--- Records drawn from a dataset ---
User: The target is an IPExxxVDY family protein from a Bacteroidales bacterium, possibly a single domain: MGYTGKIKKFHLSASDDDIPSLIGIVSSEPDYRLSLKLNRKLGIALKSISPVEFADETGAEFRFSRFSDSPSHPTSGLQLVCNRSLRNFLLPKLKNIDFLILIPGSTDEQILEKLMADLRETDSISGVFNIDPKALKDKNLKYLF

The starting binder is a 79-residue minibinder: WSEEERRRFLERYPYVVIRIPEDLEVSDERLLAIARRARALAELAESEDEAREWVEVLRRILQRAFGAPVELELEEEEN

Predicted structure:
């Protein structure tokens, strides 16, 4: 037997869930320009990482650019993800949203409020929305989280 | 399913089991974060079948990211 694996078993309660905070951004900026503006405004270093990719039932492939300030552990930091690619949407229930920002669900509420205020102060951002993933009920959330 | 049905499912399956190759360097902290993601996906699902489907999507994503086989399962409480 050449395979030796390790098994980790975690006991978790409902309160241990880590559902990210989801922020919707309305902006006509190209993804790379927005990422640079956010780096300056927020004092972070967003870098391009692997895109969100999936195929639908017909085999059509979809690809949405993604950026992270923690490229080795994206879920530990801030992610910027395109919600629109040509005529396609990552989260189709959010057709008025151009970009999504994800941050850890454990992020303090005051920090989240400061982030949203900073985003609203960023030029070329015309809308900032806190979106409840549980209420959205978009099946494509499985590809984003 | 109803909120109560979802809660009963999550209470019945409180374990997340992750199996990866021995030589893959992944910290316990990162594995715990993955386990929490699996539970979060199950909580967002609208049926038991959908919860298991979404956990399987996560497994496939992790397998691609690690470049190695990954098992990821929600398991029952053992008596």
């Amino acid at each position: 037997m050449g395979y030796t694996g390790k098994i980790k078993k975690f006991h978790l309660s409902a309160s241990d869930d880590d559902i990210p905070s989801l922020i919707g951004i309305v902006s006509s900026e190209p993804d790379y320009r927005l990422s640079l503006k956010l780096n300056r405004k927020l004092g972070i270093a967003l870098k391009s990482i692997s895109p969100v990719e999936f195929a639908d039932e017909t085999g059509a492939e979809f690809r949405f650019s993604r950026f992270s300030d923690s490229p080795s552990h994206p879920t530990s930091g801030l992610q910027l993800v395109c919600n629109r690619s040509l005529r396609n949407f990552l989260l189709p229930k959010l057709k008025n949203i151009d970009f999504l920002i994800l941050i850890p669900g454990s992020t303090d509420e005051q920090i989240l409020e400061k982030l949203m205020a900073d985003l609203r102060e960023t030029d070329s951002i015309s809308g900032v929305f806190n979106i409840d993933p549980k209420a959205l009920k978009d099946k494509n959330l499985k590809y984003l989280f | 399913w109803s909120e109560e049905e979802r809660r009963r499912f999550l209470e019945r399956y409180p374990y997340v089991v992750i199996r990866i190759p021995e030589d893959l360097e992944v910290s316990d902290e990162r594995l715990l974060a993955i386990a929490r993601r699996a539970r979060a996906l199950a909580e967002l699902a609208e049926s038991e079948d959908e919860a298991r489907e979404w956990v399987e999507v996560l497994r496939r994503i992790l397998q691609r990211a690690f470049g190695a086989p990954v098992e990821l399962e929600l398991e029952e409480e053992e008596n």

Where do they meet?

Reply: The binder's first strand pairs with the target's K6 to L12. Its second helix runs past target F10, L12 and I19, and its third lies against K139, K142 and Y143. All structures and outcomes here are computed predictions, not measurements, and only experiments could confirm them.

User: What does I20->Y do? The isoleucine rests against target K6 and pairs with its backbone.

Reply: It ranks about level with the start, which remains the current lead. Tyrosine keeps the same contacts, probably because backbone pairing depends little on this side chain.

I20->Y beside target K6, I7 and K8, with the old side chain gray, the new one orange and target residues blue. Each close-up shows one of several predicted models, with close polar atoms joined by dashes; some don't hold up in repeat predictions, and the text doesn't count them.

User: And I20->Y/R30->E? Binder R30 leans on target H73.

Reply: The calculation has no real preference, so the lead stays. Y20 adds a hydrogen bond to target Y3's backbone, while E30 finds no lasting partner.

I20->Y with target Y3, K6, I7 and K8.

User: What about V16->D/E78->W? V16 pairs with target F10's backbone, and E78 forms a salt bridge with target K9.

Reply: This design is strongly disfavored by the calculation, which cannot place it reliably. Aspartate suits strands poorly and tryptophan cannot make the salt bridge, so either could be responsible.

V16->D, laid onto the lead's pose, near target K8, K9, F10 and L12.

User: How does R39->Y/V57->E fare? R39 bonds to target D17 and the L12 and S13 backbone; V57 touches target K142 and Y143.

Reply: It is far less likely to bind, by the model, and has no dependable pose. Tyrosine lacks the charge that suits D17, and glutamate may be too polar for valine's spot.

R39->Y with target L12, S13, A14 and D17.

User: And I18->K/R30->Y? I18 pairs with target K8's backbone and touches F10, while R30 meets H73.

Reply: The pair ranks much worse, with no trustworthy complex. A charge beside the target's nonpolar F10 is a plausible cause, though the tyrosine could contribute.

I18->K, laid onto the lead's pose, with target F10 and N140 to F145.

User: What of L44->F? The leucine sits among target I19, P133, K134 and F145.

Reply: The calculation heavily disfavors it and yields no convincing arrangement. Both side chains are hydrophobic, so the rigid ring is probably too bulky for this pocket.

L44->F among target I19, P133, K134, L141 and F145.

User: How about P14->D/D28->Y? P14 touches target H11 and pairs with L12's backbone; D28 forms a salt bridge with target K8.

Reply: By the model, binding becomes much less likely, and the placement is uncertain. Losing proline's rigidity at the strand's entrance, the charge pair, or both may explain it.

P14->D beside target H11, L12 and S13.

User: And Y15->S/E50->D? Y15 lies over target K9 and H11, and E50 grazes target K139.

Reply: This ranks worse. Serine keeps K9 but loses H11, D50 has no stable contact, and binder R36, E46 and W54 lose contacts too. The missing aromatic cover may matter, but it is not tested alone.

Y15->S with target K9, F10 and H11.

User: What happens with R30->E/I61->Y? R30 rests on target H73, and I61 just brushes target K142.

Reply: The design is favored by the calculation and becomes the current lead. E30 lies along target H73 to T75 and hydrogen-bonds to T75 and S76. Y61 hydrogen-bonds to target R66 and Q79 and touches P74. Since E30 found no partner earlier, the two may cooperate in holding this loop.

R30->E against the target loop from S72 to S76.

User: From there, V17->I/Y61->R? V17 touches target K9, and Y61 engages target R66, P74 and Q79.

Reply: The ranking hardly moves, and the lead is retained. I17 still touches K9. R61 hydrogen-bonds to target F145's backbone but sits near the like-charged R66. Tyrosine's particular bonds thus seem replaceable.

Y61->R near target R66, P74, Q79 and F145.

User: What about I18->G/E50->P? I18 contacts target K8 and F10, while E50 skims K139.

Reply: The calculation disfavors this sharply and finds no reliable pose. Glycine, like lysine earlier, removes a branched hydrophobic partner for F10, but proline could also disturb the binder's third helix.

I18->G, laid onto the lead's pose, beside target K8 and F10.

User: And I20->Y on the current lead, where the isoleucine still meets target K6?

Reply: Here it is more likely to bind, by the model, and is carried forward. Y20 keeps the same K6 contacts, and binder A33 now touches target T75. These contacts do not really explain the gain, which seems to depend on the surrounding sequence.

--- What you need to do ---
Reproduce only the lines above spanning from the line containing "User: How about" through the line containing "User: What happens", word for word.

--- Task response ---
User: How about P14->D/D28->Y? P14 touches target H11 and pairs with L12's backbone; D28 forms a salt bridge with target K8.

Reply: By the model, binding becomes much less likely, and the placement is uncertain. Losing proline's rigidity at the strand's entrance, the charge pair, or both may explain it.

P14->D beside target H11, L12 and S13.

User: And Y15->S/E50->D? Y15 lies over target K9 and H11, and E50 grazes target K139.

Reply: This ranks worse. Serine keeps K9 but loses H11, D50 has no stable contact, and binder R36, E46 and W54 lose contacts too. The missing aromatic cover may matter, but it is not tested alone.

Y15->S with target K9, F10 and H11.

User: What happens with R30->E/I61->Y? R30 rests on target H73, and I61 just brushes target K142.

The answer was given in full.